=== Instructions to follow ===
Pull every line containing "against" from the data.

=== Source data ===
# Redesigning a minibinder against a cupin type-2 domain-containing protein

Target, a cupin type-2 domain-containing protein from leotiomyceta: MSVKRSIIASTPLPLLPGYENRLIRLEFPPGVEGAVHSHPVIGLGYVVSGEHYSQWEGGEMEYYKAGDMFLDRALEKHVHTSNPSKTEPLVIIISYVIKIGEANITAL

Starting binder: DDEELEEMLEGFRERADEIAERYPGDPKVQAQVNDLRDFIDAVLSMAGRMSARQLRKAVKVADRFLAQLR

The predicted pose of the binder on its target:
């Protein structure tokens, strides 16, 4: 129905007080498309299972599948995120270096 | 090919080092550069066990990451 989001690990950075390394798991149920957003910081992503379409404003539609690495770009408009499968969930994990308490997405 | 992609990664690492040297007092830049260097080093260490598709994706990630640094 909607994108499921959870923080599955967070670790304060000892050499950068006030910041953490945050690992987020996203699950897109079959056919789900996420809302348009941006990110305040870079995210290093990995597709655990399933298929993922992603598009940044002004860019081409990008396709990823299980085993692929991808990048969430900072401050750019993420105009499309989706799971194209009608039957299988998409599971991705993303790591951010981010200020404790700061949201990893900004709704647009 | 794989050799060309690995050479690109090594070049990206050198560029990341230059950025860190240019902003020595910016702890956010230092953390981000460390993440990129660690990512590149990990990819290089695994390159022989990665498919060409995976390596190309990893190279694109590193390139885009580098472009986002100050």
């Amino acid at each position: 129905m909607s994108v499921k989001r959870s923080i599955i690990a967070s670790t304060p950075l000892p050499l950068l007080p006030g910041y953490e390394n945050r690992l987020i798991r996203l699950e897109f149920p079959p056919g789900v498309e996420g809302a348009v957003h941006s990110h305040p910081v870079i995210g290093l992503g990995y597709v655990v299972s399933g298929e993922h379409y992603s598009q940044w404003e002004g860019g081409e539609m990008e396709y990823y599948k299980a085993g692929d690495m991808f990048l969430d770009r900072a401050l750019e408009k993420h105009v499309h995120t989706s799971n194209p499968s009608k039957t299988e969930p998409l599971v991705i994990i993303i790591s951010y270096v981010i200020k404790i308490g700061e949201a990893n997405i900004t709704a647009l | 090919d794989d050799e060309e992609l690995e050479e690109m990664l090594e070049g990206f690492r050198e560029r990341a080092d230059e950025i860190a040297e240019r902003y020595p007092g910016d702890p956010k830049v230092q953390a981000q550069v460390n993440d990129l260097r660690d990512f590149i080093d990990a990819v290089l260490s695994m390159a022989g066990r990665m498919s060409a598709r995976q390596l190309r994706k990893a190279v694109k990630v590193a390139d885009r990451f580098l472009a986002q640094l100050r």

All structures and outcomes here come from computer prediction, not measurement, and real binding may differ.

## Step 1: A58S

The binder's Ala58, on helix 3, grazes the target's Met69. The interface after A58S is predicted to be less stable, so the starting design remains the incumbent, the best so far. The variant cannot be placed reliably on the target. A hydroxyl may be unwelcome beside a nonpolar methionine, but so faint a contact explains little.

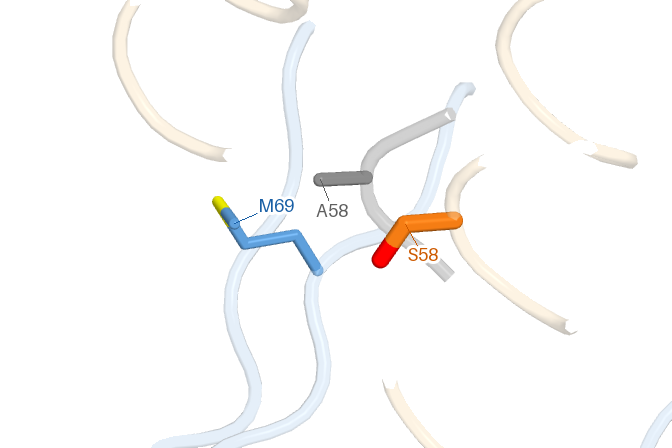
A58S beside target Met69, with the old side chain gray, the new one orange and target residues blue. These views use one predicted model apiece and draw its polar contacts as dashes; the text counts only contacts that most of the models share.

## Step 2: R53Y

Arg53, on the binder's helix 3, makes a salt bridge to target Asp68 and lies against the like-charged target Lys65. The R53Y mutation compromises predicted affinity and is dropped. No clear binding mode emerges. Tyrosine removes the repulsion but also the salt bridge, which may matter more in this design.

=== The completed task ===
# Redesigning a minibinder against a cupin type-2 domain-containing protein
Arg53, on the binder's helix 3, makes a salt bridge to target Asp68 and lies against the like-charged target Lys65. The R53Y mutation compromises predicted affinity and is dropped. No clear binding mode emerges. Tyrosine removes the repulsion but also the salt bridge, which may matter more in this design.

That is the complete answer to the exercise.